→ Instructions for the task
From the listing below, output only the lines starting at the line that has "The target is a bacterial" and ending at the line that has "Computed backbone of", exactly as they appear, ends included.
■ ■ ■ ■ ■
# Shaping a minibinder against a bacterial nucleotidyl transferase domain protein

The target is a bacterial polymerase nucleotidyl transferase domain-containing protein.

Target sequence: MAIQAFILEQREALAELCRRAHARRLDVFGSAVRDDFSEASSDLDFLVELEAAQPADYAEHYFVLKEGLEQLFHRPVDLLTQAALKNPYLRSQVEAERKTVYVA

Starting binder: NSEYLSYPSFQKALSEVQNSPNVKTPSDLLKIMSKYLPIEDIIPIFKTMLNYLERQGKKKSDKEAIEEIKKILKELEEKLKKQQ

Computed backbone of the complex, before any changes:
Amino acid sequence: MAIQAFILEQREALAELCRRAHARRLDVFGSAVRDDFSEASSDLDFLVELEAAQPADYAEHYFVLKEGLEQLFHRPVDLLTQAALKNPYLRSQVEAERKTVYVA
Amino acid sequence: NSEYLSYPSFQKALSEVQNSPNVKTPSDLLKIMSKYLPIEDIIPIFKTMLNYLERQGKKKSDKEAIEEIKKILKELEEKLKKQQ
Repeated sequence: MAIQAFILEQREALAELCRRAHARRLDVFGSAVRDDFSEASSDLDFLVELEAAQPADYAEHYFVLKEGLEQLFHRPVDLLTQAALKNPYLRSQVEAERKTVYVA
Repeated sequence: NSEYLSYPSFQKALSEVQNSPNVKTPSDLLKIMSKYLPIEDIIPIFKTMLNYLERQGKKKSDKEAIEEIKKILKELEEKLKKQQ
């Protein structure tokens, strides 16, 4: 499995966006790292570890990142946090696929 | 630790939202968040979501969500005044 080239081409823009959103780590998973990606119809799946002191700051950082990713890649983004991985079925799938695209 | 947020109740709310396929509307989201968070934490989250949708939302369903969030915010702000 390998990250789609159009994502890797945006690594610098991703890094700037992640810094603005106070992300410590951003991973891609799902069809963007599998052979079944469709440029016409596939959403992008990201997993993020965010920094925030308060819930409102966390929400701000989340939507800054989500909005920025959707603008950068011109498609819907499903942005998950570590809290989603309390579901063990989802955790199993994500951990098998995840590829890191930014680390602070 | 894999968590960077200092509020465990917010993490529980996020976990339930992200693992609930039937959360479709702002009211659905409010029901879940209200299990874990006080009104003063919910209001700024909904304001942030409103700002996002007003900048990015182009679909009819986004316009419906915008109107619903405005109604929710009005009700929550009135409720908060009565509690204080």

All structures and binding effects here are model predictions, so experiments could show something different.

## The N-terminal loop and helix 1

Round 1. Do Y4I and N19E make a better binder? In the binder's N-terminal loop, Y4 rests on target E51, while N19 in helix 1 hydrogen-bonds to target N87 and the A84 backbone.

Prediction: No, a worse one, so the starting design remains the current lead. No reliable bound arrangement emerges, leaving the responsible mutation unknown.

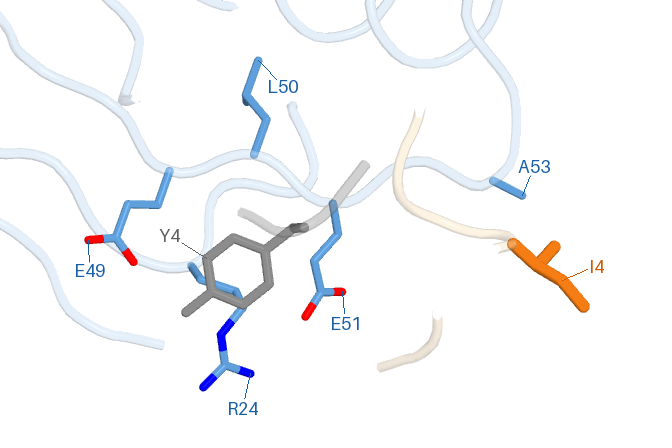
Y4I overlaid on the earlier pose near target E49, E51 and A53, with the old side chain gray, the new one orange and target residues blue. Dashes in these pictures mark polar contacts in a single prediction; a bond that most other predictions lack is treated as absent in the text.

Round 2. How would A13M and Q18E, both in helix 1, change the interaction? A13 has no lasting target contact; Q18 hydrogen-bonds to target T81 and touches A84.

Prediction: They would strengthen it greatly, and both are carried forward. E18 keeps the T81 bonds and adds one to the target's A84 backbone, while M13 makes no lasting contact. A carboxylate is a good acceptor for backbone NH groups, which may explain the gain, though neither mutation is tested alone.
■ ■ ■ ■ ■
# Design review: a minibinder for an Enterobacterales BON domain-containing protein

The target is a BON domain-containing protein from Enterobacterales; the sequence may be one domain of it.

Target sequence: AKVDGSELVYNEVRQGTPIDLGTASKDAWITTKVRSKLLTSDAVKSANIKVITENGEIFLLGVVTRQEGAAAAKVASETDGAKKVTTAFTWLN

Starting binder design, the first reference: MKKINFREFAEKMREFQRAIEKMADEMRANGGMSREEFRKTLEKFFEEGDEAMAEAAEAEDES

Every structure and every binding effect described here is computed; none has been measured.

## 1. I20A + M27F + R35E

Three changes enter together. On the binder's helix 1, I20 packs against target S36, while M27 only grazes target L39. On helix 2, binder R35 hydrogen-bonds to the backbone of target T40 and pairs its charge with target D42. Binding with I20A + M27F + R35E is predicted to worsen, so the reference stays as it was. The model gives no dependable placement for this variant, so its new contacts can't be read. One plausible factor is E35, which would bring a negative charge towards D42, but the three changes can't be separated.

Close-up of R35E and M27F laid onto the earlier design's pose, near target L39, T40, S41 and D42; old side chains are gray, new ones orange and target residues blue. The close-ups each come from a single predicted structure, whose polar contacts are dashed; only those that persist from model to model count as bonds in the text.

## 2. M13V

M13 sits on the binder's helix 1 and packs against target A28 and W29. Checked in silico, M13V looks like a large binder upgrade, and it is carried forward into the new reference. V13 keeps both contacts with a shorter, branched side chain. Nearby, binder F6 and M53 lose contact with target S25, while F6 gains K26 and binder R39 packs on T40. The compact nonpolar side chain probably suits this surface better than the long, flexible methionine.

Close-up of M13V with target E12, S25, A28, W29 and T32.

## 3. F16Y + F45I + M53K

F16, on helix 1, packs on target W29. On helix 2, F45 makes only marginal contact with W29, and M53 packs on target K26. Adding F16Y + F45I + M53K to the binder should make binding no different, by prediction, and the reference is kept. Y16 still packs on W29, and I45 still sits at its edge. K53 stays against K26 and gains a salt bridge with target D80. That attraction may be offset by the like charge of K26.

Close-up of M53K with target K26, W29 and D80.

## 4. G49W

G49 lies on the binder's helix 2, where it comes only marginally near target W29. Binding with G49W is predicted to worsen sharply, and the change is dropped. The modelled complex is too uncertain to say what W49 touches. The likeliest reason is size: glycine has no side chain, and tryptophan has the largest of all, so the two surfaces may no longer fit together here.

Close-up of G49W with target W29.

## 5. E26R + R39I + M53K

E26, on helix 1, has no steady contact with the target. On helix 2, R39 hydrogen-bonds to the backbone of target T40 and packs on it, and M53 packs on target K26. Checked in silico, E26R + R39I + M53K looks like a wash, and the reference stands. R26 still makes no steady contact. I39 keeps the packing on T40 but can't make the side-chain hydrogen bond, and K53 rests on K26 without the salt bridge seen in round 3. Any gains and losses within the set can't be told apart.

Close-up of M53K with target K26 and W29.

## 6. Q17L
■ ■ ■ ■ ■
→ Result of this exercise
The target is a bacterial polymerase nucleotidyl transferase domain-containing protein.

Target sequence: MAIQAFILEQREALAELCRRAHARRLDVFGSAVRDDFSEASSDLDFLVELEAAQPADYAEHYFVLKEGLEQLFHRPVDLLTQAALKNPYLRSQVEAERKTVYVA

Starting binder: NSEYLSYPSFQKALSEVQNSPNVKTPSDLLKIMSKYLPIEDIIPIFKTMLNYLERQGKKKSDKEAIEEIKKILKELEEKLKKQQ

Computed backbone of the complex, before any changes:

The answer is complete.